■ What is needed
Below are the entries; give again exactly the lines from the one mentioning "In silico complex, binder" through the one mentioning "structure tokens, strides", inclusive.

::::

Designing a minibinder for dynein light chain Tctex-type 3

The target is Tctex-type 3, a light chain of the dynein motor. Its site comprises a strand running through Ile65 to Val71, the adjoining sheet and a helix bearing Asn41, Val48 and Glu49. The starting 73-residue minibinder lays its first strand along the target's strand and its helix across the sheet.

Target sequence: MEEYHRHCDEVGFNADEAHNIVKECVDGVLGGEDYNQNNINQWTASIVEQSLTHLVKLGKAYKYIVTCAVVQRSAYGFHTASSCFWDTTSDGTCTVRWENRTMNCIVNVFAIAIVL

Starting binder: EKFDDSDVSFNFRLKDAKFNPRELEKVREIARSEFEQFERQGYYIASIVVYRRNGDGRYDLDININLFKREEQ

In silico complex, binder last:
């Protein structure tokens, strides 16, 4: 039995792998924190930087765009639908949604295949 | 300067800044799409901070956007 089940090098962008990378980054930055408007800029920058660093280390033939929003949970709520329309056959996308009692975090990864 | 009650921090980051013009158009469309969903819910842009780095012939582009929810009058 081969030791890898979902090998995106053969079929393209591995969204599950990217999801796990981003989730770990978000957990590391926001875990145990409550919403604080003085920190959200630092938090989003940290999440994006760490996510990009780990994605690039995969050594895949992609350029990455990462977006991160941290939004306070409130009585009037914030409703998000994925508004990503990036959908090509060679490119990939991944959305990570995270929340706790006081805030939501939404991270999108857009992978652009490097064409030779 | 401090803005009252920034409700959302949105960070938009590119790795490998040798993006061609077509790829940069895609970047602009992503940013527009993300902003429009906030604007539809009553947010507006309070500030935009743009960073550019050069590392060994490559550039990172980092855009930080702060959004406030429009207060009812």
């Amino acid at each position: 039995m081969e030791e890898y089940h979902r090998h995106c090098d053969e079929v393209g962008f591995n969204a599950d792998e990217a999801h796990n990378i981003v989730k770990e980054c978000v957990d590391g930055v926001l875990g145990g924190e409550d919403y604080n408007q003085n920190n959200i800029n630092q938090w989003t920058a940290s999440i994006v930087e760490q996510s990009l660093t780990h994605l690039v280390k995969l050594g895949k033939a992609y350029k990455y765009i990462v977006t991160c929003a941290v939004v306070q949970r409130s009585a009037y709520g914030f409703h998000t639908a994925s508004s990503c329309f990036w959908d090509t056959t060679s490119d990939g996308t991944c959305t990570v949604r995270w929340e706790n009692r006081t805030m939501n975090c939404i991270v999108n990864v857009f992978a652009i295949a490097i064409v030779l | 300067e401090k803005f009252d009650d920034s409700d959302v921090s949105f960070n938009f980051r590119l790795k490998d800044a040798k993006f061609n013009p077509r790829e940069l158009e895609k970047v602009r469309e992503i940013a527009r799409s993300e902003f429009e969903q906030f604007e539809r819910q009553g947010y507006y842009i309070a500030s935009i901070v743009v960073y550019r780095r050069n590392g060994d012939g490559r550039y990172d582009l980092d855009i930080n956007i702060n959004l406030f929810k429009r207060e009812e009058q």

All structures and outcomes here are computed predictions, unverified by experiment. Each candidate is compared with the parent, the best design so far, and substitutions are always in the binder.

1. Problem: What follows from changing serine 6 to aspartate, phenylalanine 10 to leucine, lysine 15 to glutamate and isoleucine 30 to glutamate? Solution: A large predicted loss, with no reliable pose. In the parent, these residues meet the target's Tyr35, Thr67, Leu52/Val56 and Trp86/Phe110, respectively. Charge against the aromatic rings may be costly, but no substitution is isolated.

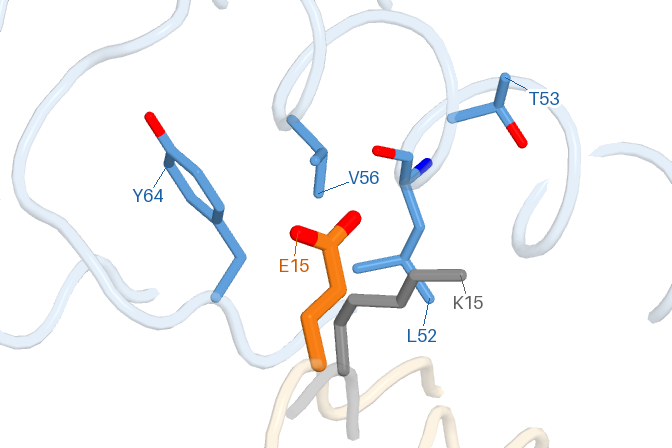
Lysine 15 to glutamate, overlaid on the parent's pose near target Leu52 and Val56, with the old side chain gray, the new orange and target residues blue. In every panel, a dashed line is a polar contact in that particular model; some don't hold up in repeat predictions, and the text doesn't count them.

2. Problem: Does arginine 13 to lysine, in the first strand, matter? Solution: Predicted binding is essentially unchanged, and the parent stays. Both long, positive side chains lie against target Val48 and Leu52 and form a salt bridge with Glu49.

::::

■ Exercise result
In silico complex, binder last:
């Protein structure tokens, strides 16, 4: 039995792998924190930087765009639908949604295949 | 300067800044799409901070956007 089940090098962008990378980054930055408007800029920058660093280390033939929003949970709520329309056959996308009692975090990864 | 009650921090980051013009158009469309969903819910842009780095012939582009929810009058 081969030791890898979902090998995106053969079929393209591995969204599950990217999801796990981003989730770990978000957990590391926001875990145990409550919403604080003085920190959200630092938090989003940290999440994006760490996510990009780990994605690039995969050594895949992609350029990455990462977006991160941290939004306070409130009585009037914030409703998000994925508004990503990036959908090509060679490119990939991944959305990570995270929340706790006081805030939501939404991270999108857009992978652009490097064409030779 | 401090803005009252920034409700959302949105960070938009590119790795490998040798993006061609077509790829940069895609970047602009992503940013527009993300902003429009906030604007539809009553947010507006309070500030935009743009960073550019050069590392060994490559550039990172980092855009930080702060959004406030429009207060009812």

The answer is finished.